Northern California wildfires: Ten dead, emergency declared

By Ed Adamczyk and Danielle Haynes
Wildfires have destroyed some 1,500 structures in Northern California and killed 10 people. Photo courtesy the California Highway Patrol
1 of 2 | Wildfires have destroyed some 1,500 structures in Northern California and killed 10 people. Photo courtesy the California Highway Patrol

Oct. 9 (UPI) -- Ten people died Monday in California as wildfires ravaged the San Francisco Bay area, emergency officials said.

The Sonoma County Sheriff's Office confirmed seven fire-related deaths in the county, minutes after Cal Fire said two others died in the Atlas Fire in Napa County.


California Department of Forestry and Fire Protection assistant deputy director Daniel Berlant said one victim died in the Redwood Complex Fire in Mendocino County.

Earlier in the day, California Gov. Jerry Brown declared a state of emergency. The proclamation covers Napa, Sonoma and Yuba counties, areas famous in the wine industry. Brown said the fires threaten infrastructure, people and their homes.

"This is really serious. It's moving fast," he said. "It's not under control by any means."


Fire officials said more than 1,500 structures have burned so far, including homes. The fires have charred tens of thousands of acres. Napa County Fire Chief Barry Biermann said low humidity and a lack of resources have driven the fire.

"As of right now, with these conditions, we can't get in front of this fire and do anything about the forward progress," he said.

Fires throughout the region have been fanned by strong, dry northeastern winds. The National Weather Service reported four separate fires burning

Santa Rosa, Calif., Mayor Chris Coursey said the Tubbs Fire has also has destroyed structures. The Santa Rosa Police Department said the blaze jumped Highway 101 Monday morning and ignited structures near a shopping area, prompting another neighborhood evacuation. The Los Angeles Times reported the fire's burned 35,000 acres.

"We've seen major devastation of several neighborhoods of Santa Rosa, both residential and commercial," Coursey told the Sacramento Bee. "The city has never seen anything like this."

"If you live near Cardinal Newman High School or Larkfield, it is time to evacuate," read a message from the Sonoma County Sheriff's Office.

Emergency dispatchers were overwhelmed with 911 calls and advised callers to only call if actual flames were spotted.


Up to 10 separate fires threaten Sonoma County, where officials evacuated Kaiser Permanente and Sutter Health hospitals.

Officials said Napa Country's Silverado Resort and Spa, which hosted a prominent golf event that ended Sunday, also was evacuated after it lost electrical power.

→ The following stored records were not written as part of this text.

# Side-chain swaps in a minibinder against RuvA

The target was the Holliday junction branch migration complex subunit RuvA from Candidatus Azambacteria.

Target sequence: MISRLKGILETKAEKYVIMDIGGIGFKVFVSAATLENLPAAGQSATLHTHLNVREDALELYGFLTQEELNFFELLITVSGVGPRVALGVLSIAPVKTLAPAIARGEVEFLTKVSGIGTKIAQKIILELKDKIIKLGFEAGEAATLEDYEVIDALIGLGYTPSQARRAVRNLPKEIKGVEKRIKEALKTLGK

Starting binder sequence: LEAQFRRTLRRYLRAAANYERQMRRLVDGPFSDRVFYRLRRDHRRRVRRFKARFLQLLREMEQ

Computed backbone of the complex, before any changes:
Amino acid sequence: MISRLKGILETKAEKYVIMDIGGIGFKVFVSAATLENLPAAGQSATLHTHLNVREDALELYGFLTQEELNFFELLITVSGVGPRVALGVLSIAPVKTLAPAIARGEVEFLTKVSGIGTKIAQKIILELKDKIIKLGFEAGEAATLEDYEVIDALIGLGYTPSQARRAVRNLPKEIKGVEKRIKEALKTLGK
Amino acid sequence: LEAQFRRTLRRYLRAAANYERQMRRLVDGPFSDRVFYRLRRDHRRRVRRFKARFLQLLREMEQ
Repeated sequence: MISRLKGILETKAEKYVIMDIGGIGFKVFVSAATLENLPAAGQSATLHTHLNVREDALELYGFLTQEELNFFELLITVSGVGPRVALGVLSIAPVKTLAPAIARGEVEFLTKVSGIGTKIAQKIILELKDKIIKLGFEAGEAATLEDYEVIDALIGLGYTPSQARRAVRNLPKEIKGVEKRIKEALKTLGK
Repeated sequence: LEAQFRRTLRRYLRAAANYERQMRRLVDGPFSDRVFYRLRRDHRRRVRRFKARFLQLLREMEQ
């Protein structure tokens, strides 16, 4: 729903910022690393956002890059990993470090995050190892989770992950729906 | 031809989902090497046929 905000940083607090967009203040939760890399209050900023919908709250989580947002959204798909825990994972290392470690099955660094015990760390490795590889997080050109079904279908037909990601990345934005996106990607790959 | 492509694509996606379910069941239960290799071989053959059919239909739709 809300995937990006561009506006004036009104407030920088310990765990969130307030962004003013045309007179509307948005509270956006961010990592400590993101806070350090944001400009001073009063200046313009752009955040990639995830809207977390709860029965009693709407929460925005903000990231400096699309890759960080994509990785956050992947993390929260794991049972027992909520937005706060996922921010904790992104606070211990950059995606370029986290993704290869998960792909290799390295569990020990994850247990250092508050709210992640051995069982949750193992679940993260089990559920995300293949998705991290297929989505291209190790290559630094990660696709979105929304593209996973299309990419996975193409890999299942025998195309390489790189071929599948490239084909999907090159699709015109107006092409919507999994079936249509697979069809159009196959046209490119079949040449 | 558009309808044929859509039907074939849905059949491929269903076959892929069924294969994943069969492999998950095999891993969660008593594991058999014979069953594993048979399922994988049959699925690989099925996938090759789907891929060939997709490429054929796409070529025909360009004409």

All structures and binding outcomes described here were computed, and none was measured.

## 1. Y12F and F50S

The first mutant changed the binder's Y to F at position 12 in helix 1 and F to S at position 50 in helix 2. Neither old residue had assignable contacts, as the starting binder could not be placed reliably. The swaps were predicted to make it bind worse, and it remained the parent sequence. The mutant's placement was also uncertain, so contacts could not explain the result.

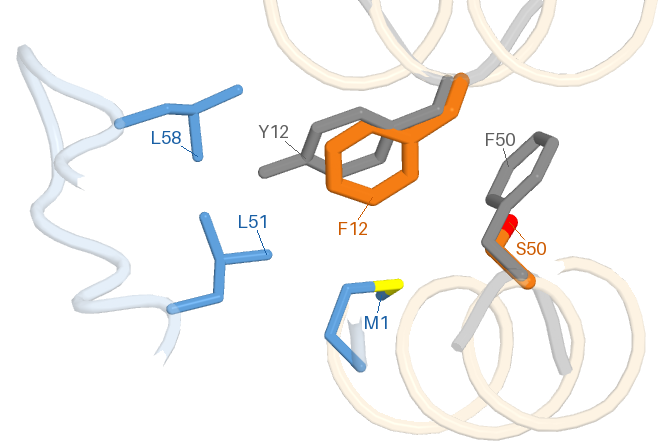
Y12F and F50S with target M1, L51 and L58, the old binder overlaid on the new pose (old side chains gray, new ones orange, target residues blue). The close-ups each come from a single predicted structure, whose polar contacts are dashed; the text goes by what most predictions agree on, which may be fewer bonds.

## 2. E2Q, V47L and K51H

"We were sleeping, but we kept smelling smoke. It was surreal," tourist Chris Thomas told the San Francisco Gate. "When I started loading stuff into the car it was a hell-storm of smoke and ash. There were 30 to 40 mph winds. I couldn't even breathe."

Shelters were opened at the Calistoga Fairgrounds and a Napa church, and firefighters said their primary focus is on saving lives before fighting the flames.

The 1,000-acre Cherokee Fire in prompted evacuations in Oroville, Calif., and the 500-acre Lobo Fire threatened 7,000 to 8,000 homes in Nevada County. The Redwood Complex Fire injured one person in Mendocino County.

All told, fires in Northern California have so far burned a minimum of 45,000 acres.

The wind-driven fires have created hazardous air in parts of both counties, by sending burning embers across a large area.